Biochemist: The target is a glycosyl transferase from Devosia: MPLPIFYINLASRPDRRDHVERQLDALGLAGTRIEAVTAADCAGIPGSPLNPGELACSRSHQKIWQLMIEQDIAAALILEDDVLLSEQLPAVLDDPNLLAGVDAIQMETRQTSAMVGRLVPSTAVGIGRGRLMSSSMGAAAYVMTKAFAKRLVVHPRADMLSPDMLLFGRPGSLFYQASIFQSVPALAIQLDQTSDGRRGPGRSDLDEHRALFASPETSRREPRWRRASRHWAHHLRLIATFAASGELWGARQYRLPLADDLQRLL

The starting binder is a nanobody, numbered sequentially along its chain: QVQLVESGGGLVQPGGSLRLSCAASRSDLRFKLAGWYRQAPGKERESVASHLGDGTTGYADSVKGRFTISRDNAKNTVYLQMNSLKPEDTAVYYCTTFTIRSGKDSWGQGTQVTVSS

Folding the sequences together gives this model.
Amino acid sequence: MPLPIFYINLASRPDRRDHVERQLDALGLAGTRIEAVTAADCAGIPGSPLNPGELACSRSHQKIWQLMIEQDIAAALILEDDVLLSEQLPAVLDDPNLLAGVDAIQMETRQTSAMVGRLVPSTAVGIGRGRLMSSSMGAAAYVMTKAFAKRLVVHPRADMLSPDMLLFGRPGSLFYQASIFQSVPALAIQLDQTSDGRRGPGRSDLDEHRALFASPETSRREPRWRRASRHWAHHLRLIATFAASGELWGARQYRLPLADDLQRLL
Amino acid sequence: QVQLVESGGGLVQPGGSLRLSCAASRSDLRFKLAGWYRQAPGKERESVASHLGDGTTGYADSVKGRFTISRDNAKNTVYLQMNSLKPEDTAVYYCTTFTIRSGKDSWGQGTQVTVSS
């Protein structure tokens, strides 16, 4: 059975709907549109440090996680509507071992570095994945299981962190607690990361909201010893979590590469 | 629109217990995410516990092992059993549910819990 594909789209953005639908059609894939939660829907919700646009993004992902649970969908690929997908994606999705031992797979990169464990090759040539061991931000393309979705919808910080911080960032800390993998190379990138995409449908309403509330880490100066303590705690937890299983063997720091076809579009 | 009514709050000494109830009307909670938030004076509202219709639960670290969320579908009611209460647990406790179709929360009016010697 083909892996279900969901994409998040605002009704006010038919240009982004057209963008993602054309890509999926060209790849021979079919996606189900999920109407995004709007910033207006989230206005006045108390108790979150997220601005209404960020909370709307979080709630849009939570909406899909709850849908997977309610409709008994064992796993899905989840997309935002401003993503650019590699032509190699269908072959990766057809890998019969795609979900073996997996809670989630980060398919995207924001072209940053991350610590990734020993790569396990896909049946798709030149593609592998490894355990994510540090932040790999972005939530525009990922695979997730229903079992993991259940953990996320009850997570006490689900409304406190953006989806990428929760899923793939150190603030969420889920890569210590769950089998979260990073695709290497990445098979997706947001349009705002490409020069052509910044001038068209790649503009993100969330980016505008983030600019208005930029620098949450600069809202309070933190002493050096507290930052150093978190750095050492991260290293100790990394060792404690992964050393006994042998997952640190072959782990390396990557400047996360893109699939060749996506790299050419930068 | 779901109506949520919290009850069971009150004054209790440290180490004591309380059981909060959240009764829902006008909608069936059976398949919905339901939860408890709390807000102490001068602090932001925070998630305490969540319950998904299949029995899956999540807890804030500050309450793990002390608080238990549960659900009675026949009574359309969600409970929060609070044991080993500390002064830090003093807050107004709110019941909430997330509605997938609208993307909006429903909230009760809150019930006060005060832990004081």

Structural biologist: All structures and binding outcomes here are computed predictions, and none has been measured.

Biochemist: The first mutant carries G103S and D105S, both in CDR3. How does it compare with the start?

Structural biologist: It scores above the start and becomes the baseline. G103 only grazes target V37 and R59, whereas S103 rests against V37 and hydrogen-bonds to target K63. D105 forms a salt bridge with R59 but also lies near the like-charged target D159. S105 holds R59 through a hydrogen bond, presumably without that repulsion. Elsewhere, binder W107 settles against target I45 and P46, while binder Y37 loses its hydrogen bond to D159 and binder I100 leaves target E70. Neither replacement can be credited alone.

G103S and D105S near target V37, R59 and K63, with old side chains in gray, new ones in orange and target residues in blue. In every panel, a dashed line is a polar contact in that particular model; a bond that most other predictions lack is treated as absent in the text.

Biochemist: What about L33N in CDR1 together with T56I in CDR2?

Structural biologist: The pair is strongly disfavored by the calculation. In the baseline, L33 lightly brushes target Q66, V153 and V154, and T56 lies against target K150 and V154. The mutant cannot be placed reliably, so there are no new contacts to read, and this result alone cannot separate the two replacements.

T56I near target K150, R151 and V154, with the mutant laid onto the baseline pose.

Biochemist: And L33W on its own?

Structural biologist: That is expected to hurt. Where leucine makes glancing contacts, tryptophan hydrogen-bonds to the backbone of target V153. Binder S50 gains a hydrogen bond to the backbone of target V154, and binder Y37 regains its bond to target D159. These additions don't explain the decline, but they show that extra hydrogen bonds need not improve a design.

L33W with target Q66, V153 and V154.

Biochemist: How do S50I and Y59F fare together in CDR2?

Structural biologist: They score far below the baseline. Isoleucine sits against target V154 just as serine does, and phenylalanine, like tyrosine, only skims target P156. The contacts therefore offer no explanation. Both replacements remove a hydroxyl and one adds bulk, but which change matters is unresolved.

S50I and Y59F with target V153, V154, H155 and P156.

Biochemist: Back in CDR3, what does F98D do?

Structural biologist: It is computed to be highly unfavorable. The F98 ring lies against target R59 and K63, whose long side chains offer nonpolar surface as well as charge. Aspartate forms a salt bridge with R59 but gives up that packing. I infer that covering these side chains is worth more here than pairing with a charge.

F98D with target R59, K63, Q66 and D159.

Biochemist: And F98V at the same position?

▶ [What you are asked to do]: Lines are to be repeated exactly from the one that contains "Biochemist: And L33W on its own?" through the last line of the listing, with both ends kept and no others added.

▶ [Task output]:
Biochemist: And L33W on its own?

Structural biologist: That is expected to hurt. Where leucine makes glancing contacts, tryptophan hydrogen-bonds to the backbone of target V153. Binder S50 gains a hydrogen bond to the backbone of target V154, and binder Y37 regains its bond to target D159. These additions don't explain the decline, but they show that extra hydrogen bonds need not improve a design.

L33W with target Q66, V153 and V154.

Biochemist: How do S50I and Y59F fare together in CDR2?

Structural biologist: They score far below the baseline. Isoleucine sits against target V154 just as serine does, and phenylalanine, like tyrosine, only skims target P156. The contacts therefore offer no explanation. Both replacements remove a hydroxyl and one adds bulk, but which change matters is unresolved.

S50I and Y59F with target V153, V154, H155 and P156.

Biochemist: Back in CDR3, what does F98D do?

Structural biologist: It is computed to be highly unfavorable. The F98 ring lies against target R59 and K63, whose long side chains offer nonpolar surface as well as charge. Aspartate forms a salt bridge with R59 but gives up that packing. I infer that covering these side chains is worth more here than pairing with a charge.

F98D with target R59, K63, Q66 and D159.

Biochemist: And F98V at the same position?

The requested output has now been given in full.